Official data showed that the FDI into the manufacturing sector has been waning in the first seven months, whereas it has been rising in the services sector. Most of the FDI from Europe and other developed nations is already flowing into the services sector with an overwhelming focus on high-end manufacturing.
"The healthcare, information services and high-tech industries are being slowly developed in the country compared with its economic development. There should be more foreign capital and technologies in these sectors," said Huang.
Wang Zhile, a senior researcher at the Beijing-based Chinese Academy of International Trade and Economic Cooperation, said inbound investment from neighboring countries like Vietnam, South Korea and Malaysia may be affected as their currency exchange rates against the US dollar have fallen in the past two days. In addition, most of the economic growth for these countries comes from trade with China.
"Even though China has lost its global edge in low-or even medium-end products, it still has advantage in economy of scale in manufacturing and in the size of its huge domestic market," said Wang.

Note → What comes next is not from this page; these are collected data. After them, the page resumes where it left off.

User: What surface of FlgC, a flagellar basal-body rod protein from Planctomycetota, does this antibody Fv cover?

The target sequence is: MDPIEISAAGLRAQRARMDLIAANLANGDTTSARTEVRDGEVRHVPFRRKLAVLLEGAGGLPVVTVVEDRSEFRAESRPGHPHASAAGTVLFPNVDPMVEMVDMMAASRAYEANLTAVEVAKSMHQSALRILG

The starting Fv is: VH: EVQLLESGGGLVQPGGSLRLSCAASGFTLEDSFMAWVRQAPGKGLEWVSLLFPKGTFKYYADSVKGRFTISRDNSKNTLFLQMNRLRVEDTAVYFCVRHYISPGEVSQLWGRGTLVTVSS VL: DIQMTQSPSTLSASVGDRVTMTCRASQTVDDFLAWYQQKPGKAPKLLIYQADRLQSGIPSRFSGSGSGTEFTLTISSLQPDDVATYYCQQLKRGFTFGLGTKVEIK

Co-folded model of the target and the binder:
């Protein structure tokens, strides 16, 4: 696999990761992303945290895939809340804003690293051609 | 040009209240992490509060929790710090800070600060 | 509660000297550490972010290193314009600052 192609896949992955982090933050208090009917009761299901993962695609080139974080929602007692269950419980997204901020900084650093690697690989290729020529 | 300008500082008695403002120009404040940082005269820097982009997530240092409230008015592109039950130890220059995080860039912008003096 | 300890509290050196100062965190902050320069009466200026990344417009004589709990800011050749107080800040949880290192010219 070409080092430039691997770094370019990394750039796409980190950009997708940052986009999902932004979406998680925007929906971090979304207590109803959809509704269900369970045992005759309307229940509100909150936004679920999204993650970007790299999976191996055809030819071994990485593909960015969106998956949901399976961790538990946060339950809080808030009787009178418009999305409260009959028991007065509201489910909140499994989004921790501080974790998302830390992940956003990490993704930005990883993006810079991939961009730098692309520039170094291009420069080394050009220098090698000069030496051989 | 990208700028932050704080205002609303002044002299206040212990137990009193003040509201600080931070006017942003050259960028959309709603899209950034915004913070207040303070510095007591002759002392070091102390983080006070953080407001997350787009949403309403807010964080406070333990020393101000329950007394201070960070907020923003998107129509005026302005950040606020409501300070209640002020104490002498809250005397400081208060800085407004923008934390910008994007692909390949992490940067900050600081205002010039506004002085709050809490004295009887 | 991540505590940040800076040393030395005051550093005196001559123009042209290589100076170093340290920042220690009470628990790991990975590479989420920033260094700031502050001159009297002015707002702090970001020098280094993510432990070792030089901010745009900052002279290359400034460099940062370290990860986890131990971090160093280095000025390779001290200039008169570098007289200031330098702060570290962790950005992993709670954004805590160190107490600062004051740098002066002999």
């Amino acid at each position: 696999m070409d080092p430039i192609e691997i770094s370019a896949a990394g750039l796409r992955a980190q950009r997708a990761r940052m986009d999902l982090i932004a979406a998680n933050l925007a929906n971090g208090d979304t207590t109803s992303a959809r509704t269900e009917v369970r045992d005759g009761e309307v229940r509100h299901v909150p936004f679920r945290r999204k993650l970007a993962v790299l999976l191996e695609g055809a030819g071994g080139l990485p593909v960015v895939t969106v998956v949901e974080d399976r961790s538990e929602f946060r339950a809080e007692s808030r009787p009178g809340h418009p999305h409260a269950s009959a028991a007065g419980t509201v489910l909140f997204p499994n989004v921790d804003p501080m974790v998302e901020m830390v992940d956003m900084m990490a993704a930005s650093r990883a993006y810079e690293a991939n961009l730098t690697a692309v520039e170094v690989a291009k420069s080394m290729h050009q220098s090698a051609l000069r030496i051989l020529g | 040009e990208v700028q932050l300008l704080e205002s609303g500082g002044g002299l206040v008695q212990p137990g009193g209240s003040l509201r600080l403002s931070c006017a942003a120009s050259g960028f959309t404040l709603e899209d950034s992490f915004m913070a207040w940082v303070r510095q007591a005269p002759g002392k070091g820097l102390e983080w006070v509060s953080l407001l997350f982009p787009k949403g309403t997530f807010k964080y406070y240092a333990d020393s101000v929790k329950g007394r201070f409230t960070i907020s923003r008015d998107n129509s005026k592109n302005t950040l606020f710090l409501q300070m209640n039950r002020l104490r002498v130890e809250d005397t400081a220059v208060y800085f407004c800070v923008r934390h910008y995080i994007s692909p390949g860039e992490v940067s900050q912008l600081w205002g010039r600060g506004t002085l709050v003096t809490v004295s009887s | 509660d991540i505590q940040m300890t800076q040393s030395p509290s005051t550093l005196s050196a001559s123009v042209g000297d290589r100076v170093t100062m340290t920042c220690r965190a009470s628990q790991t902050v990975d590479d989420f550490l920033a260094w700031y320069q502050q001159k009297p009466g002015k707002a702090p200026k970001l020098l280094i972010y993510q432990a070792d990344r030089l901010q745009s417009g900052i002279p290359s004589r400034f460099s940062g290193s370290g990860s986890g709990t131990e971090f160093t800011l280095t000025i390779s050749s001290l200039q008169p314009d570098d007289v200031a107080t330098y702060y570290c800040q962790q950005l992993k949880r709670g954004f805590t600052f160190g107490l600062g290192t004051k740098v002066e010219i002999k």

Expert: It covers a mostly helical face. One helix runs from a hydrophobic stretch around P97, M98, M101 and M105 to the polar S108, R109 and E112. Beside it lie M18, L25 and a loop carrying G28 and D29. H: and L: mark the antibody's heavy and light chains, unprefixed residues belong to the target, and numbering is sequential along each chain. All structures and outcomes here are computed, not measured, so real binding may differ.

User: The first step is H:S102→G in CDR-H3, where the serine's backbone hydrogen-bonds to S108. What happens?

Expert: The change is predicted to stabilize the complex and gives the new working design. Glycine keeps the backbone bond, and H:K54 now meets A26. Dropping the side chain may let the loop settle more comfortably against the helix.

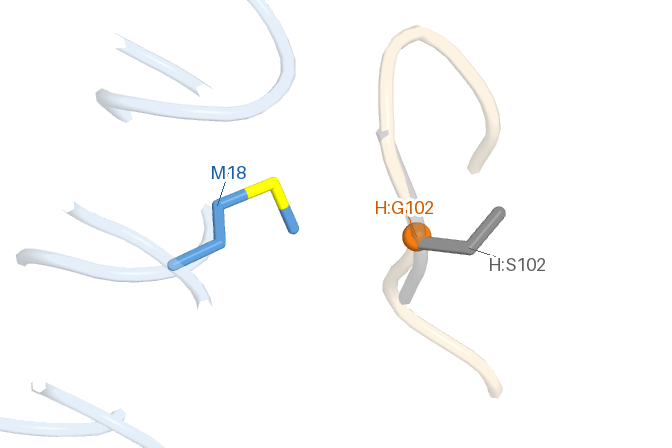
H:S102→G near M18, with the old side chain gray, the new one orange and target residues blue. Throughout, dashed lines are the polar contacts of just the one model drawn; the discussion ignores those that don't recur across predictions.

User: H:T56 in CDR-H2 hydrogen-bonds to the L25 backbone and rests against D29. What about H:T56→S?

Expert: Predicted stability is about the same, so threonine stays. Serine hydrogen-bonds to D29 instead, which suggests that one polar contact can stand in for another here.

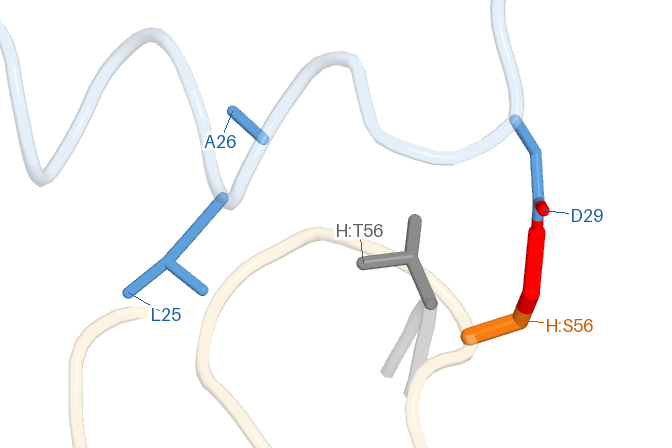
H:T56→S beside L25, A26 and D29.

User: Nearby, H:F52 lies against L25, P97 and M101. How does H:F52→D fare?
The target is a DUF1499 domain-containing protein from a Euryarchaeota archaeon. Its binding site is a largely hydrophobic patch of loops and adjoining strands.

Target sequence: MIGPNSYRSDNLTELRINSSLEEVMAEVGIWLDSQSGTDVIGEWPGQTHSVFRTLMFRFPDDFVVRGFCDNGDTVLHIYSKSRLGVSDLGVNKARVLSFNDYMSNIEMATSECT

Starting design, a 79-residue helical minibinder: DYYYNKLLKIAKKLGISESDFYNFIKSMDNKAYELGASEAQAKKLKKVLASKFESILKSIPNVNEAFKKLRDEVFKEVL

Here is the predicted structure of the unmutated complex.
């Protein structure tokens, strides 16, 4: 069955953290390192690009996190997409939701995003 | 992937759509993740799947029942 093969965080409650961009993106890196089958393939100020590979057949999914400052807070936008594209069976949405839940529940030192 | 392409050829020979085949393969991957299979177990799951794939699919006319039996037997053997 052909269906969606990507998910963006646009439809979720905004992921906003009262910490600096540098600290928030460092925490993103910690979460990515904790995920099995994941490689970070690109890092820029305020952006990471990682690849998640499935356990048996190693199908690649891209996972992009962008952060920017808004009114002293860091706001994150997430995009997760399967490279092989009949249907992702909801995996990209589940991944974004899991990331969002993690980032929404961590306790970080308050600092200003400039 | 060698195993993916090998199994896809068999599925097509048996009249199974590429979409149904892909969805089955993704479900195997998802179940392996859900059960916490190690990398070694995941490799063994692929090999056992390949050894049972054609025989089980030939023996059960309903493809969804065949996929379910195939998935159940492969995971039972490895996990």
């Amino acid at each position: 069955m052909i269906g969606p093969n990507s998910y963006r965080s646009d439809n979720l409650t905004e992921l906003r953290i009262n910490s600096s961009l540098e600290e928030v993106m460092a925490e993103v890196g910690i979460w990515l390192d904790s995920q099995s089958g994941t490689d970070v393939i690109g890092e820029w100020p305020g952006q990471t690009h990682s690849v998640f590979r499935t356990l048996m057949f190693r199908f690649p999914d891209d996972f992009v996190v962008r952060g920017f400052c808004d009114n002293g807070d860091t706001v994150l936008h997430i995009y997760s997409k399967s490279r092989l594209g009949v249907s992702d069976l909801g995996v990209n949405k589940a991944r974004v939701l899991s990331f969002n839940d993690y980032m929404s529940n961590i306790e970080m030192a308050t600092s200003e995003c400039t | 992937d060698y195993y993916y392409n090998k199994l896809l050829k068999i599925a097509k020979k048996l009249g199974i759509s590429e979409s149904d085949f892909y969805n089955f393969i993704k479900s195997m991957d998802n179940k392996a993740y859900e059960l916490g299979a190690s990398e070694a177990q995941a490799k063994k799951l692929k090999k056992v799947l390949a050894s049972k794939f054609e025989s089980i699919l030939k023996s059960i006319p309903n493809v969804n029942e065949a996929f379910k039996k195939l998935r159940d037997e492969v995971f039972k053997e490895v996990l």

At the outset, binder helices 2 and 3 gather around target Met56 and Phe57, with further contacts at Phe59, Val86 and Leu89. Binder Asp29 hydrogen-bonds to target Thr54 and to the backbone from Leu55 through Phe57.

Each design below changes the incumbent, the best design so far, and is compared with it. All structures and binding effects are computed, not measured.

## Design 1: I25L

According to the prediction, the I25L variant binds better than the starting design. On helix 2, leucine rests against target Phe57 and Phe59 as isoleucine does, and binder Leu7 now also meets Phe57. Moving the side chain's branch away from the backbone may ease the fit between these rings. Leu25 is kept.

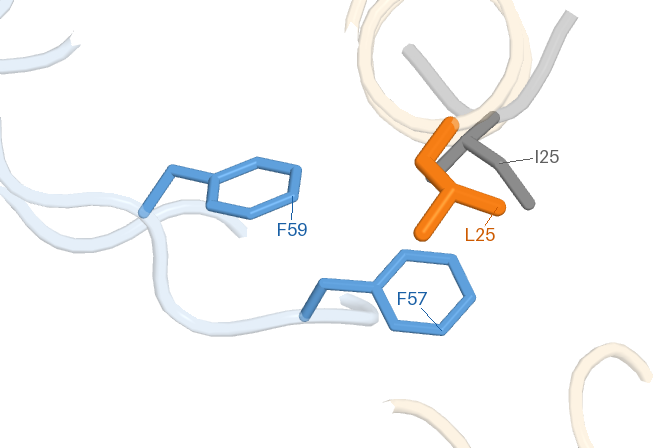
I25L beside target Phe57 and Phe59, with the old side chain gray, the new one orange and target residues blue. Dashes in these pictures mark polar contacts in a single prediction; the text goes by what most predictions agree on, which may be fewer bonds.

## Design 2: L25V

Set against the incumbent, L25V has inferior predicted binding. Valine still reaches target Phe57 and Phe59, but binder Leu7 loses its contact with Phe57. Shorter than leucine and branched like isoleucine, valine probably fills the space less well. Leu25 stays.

Despite labor in China becoming more costly than those in Africa, Southeast Asia and other developing economies, labor bills are still much cheaper than in most developed nations.
The country also needs more foreign technologies, funds and human capital to grow a green, sustainable economy through various FDI activities.
He Jingtong, a professor of investment at Nankai University in Tianjin, said: "As China is moving up the value chain amid the 'new normal' of slower, quality growth, the progress has reshaped many of the nation's economic policies and practices."
He said the development of new-energy vehicles, hydropower, wind power, nuclear power and LNG-powered ships in China can really benefit international firms as they are proficient in using green and high-tech technologies.